“Flight of the Red Balloon” is part of the Portland International Film Festival (70 some films, 44 shorts, Feb. 7-23), a movie made in French by Taiwanese director Hou Hsiao-hsien as a sort of homage to “The Red Balloon,” Albert Lamorisse’s famous 1956 short film about a balloon with a life of its own. It’s the sort of movie that you have to decide, do I like this sort of thing or not? And if you don’t, it’s going to be excruciating — it obeys none of our storytelling conventions about pacing, action, climax, denouement, resolution. Maybe it’s all denouement, but even that’s stretching it. It’s highly unlikely that it will be one of the PIFF movies picked up for a regular run at one of Portland’s commercial theaters, even though it has a star in the cast, the incomparable Juliette Binoche.
So if you find yourself watching it all the way to the end with some pleasure that might even involve periods of inattention? If it’s not “unbearable” as The Oregonian’s Shawn Levy describes it, then what is going on? A pure form of naturalism leavened by some whimsy. And the lives of others responsibly depicted have a certain appeal, an invitation to consideration, that doesn’t have much to do with entertainment. And that’s exactly the criticism most frequently leveled at Hou: He’s not entertaining.

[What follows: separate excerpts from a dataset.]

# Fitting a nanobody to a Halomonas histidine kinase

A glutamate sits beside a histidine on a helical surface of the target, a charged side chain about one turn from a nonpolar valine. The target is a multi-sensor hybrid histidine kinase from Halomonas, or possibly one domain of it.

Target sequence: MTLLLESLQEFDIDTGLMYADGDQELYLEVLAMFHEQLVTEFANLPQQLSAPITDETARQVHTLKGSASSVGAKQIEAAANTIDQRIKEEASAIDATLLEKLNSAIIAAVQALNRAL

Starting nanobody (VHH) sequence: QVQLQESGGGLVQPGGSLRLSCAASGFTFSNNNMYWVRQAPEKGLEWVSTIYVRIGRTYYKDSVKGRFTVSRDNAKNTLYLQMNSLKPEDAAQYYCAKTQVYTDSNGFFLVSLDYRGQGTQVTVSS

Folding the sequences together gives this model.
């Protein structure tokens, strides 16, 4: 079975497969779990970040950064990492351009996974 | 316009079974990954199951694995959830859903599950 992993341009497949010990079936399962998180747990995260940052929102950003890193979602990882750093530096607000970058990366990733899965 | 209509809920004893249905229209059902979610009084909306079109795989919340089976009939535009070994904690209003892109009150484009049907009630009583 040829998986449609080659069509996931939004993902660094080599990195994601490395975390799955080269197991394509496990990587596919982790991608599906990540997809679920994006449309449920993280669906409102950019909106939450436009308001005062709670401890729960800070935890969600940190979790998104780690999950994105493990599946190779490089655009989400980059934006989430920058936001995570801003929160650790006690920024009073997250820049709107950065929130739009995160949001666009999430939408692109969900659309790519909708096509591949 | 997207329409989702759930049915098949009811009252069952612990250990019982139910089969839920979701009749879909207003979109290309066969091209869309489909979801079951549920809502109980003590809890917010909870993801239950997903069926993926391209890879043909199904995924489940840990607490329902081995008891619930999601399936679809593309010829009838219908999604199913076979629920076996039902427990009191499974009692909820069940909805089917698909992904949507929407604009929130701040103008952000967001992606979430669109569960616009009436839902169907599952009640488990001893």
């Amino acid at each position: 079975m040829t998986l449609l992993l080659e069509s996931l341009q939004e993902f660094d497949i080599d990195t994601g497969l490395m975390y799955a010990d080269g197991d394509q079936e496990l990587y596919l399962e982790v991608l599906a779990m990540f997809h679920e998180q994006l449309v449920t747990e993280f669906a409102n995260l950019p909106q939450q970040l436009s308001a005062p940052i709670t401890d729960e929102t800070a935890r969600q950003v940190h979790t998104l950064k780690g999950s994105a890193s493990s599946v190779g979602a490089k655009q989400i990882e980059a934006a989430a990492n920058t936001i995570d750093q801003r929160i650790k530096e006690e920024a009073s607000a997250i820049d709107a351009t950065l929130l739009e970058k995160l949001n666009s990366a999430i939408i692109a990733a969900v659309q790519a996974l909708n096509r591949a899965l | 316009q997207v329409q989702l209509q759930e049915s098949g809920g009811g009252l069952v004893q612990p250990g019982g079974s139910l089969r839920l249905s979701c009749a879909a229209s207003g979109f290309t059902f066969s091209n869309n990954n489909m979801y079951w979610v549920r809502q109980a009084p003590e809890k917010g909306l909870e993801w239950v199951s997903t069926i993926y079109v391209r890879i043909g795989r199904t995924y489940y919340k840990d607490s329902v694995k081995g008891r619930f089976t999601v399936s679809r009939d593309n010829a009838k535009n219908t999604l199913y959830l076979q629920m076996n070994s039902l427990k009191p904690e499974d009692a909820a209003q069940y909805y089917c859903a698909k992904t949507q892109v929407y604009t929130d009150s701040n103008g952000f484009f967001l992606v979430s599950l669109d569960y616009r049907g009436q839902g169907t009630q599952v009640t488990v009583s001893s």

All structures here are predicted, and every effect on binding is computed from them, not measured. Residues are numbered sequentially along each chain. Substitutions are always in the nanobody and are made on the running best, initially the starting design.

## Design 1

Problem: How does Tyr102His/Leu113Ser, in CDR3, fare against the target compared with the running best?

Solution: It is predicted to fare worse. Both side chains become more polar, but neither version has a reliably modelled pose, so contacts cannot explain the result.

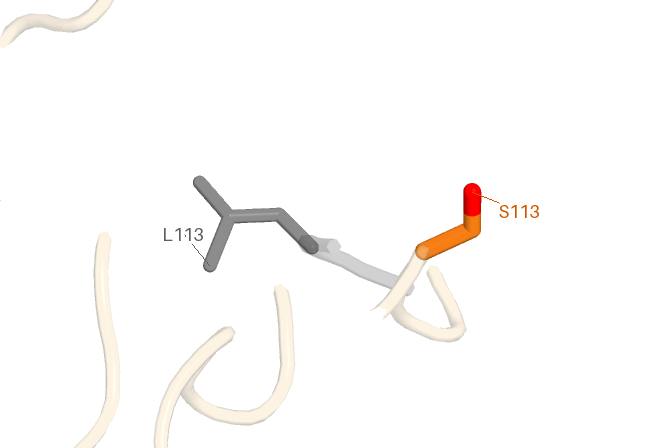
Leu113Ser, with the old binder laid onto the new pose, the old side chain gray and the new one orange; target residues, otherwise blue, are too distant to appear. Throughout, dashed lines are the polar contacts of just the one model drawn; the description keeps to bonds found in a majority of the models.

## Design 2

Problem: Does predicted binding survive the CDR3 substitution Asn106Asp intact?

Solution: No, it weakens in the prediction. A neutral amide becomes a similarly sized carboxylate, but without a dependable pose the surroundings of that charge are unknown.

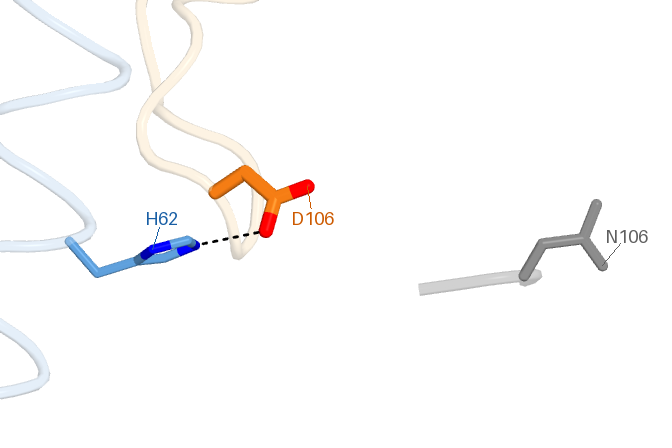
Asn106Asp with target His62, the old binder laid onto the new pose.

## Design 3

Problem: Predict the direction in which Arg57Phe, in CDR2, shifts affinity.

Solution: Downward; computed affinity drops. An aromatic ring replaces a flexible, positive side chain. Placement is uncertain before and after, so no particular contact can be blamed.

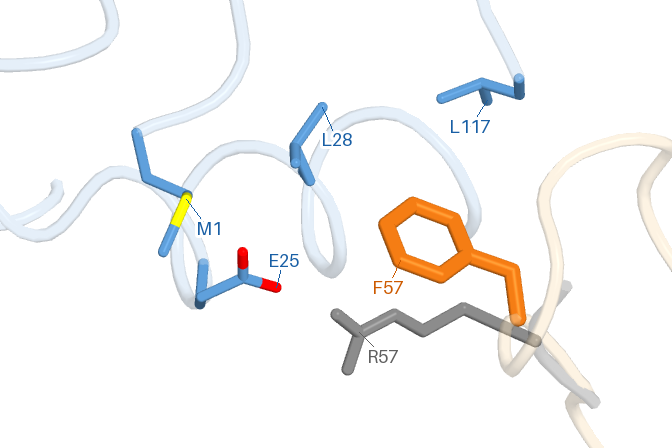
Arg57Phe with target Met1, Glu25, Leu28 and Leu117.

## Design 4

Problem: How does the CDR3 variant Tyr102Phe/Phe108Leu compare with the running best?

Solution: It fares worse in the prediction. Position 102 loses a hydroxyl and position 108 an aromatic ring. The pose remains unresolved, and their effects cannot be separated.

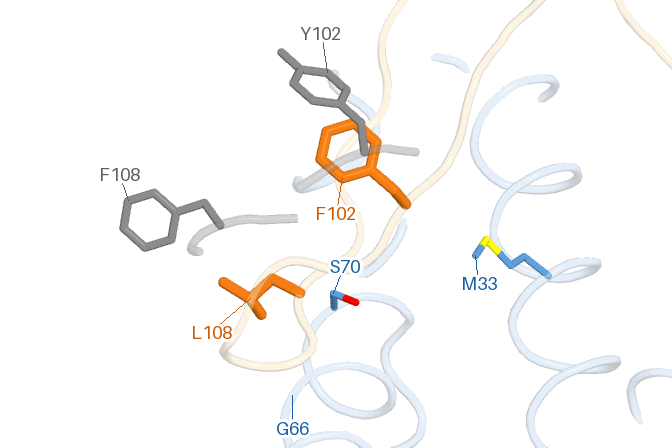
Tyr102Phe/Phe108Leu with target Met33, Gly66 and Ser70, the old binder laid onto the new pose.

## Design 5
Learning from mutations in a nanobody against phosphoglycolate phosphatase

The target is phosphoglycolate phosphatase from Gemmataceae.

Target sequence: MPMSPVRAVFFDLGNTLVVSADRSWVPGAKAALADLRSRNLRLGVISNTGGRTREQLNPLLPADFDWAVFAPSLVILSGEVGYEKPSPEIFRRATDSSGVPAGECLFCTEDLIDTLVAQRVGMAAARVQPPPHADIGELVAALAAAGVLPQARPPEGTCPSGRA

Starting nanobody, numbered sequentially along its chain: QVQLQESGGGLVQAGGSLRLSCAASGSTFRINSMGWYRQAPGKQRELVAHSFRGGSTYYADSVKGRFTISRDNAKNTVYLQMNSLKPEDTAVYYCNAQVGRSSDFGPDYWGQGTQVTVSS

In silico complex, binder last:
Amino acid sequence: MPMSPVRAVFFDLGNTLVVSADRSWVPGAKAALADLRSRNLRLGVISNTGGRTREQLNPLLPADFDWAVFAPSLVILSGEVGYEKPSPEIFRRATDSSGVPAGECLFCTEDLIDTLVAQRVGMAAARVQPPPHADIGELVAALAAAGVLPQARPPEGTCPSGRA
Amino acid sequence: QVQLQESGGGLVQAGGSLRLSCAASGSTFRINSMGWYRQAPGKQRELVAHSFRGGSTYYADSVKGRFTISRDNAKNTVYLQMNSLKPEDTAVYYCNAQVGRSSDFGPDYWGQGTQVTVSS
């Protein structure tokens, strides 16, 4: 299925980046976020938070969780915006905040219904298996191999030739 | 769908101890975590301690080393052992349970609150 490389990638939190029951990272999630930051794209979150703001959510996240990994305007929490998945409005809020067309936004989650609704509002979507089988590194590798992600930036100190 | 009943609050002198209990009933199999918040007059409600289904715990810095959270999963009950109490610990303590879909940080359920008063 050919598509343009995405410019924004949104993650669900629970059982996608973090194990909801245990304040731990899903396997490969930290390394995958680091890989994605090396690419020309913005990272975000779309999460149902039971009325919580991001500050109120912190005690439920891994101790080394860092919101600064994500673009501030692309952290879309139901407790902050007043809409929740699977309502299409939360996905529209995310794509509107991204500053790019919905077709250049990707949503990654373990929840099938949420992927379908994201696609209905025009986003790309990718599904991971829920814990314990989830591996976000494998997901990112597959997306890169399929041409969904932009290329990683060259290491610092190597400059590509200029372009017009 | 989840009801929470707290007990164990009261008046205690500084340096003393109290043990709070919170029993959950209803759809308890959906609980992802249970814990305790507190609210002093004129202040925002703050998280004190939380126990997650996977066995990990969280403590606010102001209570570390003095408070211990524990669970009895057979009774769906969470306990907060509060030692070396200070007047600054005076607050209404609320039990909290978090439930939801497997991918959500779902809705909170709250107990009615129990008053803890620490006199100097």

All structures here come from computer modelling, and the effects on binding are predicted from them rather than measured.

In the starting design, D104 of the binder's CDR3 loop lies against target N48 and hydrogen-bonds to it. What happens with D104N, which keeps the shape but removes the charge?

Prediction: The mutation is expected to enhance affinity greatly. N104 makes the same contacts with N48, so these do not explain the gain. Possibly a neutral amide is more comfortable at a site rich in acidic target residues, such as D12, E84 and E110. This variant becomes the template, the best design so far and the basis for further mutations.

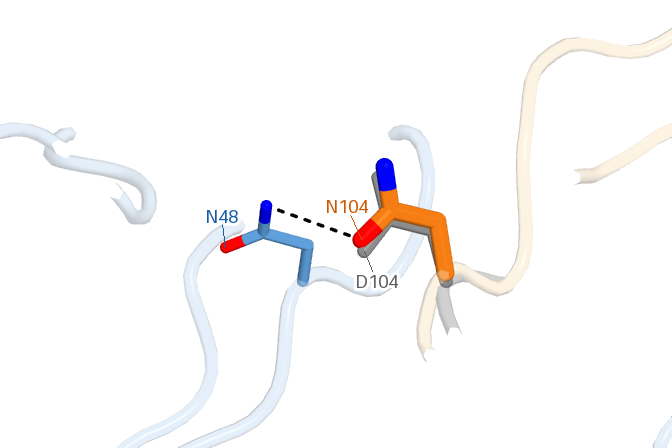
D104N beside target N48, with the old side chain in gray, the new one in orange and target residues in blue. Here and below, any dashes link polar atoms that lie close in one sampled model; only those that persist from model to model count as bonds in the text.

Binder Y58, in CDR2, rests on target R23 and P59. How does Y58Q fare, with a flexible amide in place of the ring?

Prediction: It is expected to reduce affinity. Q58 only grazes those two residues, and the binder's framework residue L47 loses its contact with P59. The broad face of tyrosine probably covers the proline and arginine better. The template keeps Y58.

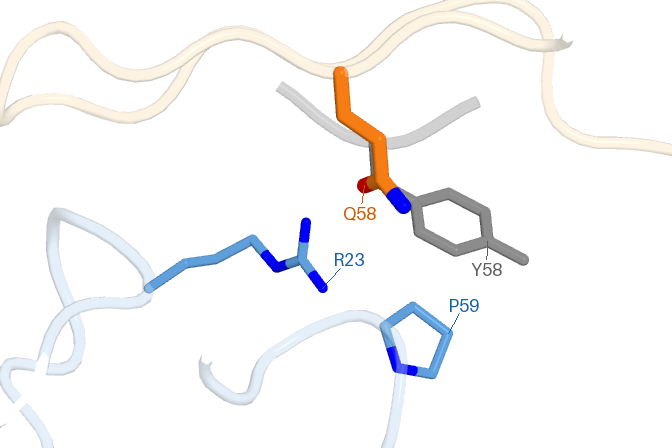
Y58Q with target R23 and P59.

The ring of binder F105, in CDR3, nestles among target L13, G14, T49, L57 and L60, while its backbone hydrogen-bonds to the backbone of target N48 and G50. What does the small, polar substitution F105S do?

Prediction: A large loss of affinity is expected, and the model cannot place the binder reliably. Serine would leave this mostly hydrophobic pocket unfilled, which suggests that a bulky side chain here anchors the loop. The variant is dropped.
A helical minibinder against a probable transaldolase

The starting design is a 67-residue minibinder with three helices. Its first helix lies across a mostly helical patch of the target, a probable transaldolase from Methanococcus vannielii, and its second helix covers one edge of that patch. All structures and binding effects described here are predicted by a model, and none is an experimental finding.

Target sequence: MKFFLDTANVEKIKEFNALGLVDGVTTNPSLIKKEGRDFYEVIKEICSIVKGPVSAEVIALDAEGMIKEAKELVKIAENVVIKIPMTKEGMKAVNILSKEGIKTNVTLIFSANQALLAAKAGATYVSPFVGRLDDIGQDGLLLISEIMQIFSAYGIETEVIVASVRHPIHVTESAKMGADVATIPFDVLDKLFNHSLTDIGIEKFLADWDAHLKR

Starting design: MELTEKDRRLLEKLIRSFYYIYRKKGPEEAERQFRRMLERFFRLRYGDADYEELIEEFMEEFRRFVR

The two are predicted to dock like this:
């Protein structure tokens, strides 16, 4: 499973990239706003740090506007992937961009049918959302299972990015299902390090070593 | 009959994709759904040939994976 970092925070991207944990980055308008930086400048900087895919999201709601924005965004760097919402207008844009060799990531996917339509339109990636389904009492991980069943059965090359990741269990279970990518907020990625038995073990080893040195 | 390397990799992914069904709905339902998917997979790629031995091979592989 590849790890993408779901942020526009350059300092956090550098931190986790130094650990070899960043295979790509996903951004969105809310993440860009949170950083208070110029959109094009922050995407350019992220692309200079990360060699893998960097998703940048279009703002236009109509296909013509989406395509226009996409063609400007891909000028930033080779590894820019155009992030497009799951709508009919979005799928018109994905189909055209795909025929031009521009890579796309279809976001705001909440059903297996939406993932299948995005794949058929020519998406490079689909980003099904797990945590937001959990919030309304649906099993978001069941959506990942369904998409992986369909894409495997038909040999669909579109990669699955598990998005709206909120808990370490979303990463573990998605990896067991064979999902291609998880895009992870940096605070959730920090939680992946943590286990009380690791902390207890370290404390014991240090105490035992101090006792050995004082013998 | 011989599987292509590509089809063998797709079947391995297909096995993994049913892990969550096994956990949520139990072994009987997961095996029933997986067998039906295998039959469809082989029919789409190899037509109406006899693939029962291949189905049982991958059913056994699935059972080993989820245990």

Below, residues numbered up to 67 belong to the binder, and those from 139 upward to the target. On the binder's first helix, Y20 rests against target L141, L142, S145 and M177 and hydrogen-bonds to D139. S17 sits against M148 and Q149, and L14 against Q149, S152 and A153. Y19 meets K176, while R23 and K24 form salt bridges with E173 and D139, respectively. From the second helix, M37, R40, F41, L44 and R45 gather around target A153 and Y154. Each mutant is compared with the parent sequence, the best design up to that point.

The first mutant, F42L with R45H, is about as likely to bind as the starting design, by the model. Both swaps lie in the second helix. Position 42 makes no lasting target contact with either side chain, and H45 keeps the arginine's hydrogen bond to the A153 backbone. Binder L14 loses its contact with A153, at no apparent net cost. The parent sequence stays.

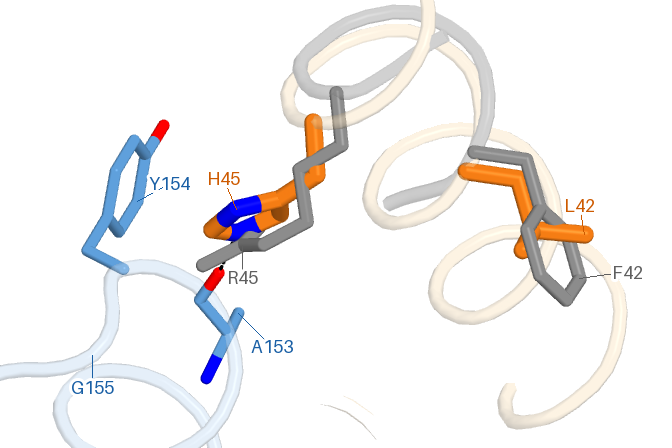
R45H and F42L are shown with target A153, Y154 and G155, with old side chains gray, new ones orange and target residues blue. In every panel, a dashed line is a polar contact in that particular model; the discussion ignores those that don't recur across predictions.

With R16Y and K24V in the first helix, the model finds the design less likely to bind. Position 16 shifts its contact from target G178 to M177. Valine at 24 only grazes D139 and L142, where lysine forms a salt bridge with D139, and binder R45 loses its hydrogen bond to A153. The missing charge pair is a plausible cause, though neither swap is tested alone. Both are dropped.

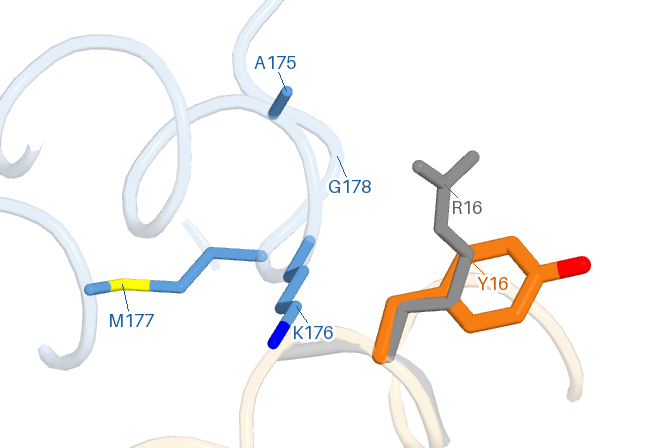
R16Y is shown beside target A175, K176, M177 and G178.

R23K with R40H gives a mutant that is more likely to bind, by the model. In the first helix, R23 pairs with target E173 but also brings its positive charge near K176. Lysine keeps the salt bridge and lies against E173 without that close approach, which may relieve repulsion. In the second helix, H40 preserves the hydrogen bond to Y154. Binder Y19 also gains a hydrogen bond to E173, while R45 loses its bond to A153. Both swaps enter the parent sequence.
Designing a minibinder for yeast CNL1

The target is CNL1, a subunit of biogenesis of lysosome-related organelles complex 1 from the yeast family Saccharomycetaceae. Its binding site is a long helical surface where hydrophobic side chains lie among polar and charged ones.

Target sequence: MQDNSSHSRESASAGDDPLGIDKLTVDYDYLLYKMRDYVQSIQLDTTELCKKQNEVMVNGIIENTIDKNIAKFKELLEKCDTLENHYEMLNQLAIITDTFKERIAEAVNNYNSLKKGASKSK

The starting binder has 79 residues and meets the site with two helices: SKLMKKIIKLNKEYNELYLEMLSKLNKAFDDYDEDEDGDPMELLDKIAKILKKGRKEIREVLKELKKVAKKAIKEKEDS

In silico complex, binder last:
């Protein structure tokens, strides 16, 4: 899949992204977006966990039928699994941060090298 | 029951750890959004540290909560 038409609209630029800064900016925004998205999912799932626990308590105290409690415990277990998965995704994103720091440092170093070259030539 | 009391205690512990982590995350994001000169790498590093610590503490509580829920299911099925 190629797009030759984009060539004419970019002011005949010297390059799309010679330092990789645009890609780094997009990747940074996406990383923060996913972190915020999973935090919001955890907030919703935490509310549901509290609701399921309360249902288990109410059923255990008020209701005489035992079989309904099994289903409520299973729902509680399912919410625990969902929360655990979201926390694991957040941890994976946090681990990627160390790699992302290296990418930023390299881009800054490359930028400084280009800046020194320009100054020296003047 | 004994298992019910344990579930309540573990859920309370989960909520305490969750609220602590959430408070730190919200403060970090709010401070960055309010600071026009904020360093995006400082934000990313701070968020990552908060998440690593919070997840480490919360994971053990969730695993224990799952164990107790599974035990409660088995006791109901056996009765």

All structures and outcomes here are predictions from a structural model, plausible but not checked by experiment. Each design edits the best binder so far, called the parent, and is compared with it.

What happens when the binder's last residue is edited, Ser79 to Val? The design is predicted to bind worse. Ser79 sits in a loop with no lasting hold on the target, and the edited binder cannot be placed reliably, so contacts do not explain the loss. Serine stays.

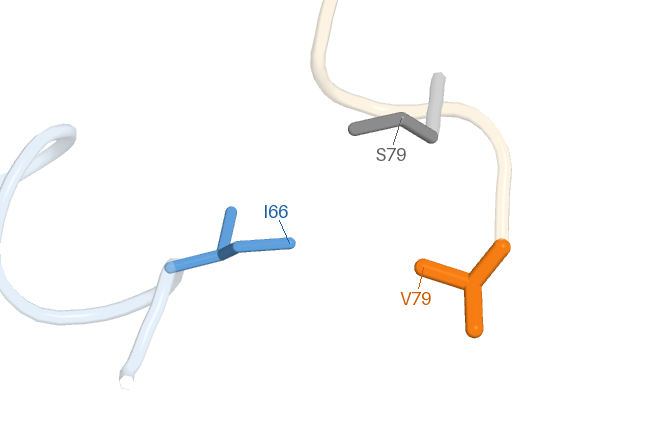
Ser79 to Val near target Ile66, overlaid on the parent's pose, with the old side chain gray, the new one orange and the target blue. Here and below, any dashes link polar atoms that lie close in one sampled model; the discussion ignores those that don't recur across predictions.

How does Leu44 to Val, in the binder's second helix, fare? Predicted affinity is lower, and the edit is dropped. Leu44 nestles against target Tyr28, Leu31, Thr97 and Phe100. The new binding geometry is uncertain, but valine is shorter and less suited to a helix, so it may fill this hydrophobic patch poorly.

Binoche plays Suzanne, a mother with a 7-year-old son, Simon, a cute kid, “gentle” as his new nanny Song describes him, though maybe he’s just a bit withdrawn. Simon has a relationship with a red balloon. It follows him, but it won’t allow him to possess it, no matter how he pleads at the beginning of the film. Song is a film student who is making a short movie about a red balloon, following Lamorisse. Is she the supplier of the red balloon(s) in the movie? We never learn, but then we don’t learn much about her, except how she is with Simon and Suzanne — respectful, gentle (which perhaps is why she describes Simon as she does), responsible, creative, quiet. We see how she lives.
Which is very different from Suzanne, whose life is chaotic like her apartment. She’s a devoted puppeteer, or at least the voice in a puppet theater, dedicated to various forms, including Chinese, which means that Song can help her translate the work of a master Chinese puppeteer whom she travels to see. The men in her life are stacked up like the piles of magazines and books in her apartment, some in play and some discarded. We don’t get a fix on who Simon’s father is; there is talk of Simon’s sister who isn’t a sister; a boyfriend is in Montreal working on a novel that has stalled after two years; men friends drop by; a tenant downstairs is behind in his rent. She is revved up, unhappy, struggling.
And life goes on. Suzanne goes to rehearsal. A piano is moved into the apartment and tuned by a blind piano tuner. A friend comes over to help with legal advice about the tenant situation. Song and Simon make Song’s movie, play pinball, go to the park, to school, to the museum, where the class looks at a painting of a red balloon. The sister shows up, presumably in flashback. We get a clear fix on these lives being led. There is conflict, but mostly on the level of annoyance. There is unhappiness, but not all the way to despair. There is no plot and so no resolution.
There is a red balloon. It stays in touch with Simon and it’s often in the frame of Song’s short. A lot of the time it floats by unseen by everyone except for us in the audience. (It’s not as engaged as Lamorisse’s balloon.) It is symbolic, right? But of what? And here again the answer isn’t clear, though it’s possible to run the gamut of cliches — hope, youth, etc. But frankly, we don’t know; we just know that it has a special connection with Song and Simon.
And that’s it: some lives being led in Paris, some better, some worse. A boy we hope for. A mom we recognize. A filmmaker finding her way. Given the rules of our movie-making, we expect something to… happen. It never does. But there is room for reflection instead and maybe more than you knew already.
For a defense of Hou’s approach see Kent Jones in Film Comment.
“Flight of the Red Balloon” repeats at 6:15 p.m. Tuesday at the Broadway, 1000 SW Broadway.